| Assigned task |
Copy, word for word, the lines of the entries below between the one with "User: The target" and the one with "structure tokens, strides", inclusive, and leave out everything else.

| Material shown |
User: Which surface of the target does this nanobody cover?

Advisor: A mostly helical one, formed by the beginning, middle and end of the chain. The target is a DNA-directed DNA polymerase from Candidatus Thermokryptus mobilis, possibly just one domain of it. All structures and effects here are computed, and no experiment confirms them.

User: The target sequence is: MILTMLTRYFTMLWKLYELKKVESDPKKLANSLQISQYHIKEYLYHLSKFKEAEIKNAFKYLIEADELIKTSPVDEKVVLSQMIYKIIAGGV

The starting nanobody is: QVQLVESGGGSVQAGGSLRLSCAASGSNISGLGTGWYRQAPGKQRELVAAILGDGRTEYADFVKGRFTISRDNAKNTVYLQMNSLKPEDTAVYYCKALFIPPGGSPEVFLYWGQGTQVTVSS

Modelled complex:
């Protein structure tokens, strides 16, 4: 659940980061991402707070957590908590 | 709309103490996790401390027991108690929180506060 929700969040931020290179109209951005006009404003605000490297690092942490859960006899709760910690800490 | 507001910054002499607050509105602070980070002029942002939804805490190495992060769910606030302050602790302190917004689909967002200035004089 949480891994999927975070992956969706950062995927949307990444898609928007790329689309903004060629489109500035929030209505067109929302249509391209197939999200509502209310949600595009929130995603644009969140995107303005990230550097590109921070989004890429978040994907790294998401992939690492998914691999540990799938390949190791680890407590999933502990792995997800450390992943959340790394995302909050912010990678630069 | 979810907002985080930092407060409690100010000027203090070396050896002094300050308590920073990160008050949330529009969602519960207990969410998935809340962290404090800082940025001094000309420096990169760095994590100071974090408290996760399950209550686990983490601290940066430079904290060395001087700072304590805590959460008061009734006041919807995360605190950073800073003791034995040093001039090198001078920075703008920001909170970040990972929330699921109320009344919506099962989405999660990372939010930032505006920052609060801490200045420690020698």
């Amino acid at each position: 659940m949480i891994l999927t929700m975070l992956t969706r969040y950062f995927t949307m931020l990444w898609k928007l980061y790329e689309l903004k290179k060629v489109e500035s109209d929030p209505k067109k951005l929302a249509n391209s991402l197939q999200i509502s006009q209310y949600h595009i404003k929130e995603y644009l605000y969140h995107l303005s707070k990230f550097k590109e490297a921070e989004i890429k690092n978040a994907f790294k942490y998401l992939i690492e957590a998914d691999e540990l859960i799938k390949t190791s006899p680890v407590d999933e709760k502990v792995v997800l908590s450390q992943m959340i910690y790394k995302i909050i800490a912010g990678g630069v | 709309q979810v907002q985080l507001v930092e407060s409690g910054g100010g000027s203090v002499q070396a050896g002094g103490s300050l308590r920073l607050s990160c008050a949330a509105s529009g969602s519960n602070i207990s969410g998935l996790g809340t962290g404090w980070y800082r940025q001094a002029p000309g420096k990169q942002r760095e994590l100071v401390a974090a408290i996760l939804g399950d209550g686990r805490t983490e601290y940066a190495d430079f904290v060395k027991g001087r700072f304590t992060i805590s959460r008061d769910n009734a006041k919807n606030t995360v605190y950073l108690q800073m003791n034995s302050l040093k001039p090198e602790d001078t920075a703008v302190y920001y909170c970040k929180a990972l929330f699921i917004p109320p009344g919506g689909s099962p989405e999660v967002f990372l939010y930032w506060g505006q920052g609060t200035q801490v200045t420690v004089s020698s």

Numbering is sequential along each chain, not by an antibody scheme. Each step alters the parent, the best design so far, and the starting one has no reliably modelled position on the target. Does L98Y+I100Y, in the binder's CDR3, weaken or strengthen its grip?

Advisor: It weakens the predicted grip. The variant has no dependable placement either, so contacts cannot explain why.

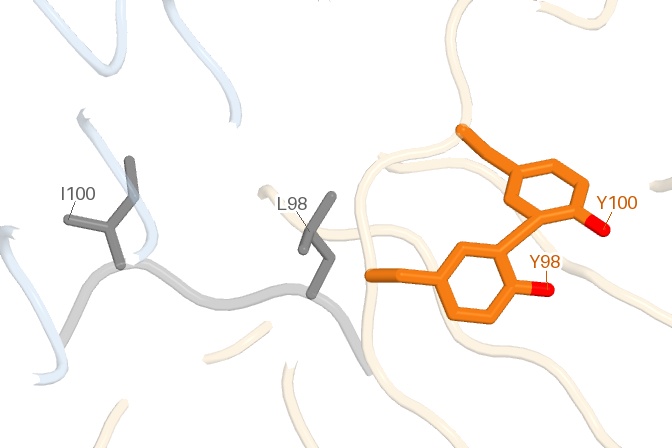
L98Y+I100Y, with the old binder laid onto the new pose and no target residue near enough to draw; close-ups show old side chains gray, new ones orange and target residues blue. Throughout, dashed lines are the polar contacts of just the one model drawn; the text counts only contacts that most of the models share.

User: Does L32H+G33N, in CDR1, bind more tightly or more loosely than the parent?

| Response below |
User: The target sequence is: MILTMLTRYFTMLWKLYELKKVESDPKKLANSLQISQYHIKEYLYHLSKFKEAEIKNAFKYLIEADELIKTSPVDEKVVLSQMIYKIIAGGV

The starting nanobody is: QVQLVESGGGSVQAGGSLRLSCAASGSNISGLGTGWYRQAPGKQRELVAAILGDGRTEYADFVKGRFTISRDNAKNTVYLQMNSLKPEDTAVYYCKALFIPPGGSPEVFLYWGQGTQVTVSS

Modelled complex:
């Protein structure tokens, strides 16, 4: 659940980061991402707070957590908590 | 709309103490996790401390027991108690929180506060 929700969040931020290179109209951005006009404003605000490297690092942490859960006899709760910690800490 | 507001910054002499607050509105602070980070002029942002939804805490190495992060769910606030302050602790302190917004689909967002200035004089 949480891994999927975070992956969706950062995927949307990444898609928007790329689309903004060629489109500035929030209505067109929302249509391209197939999200509502209310949600595009929130995603644009969140995107303005990230550097590109921070989004890429978040994907790294998401992939690492998914691999540990799938390949190791680890407590999933502990792995997800450390992943959340790394995302909050912010990678630069 | 979810907002985080930092407060409690100010000027203090070396050896002094300050308590920073990160008050949330529009969602519960207990969410998935809340962290404090800082940025001094000309420096990169760095994590100071974090408290996760399950209550686990983490601290940066430079904290060395001087700072304590805590959460008061009734006041919807995360605190950073800073003791034995040093001039090198001078920075703008920001909170970040990972929330699921109320009344919506099962989405999660990372939010930032505006920052609060801490200045420690020698």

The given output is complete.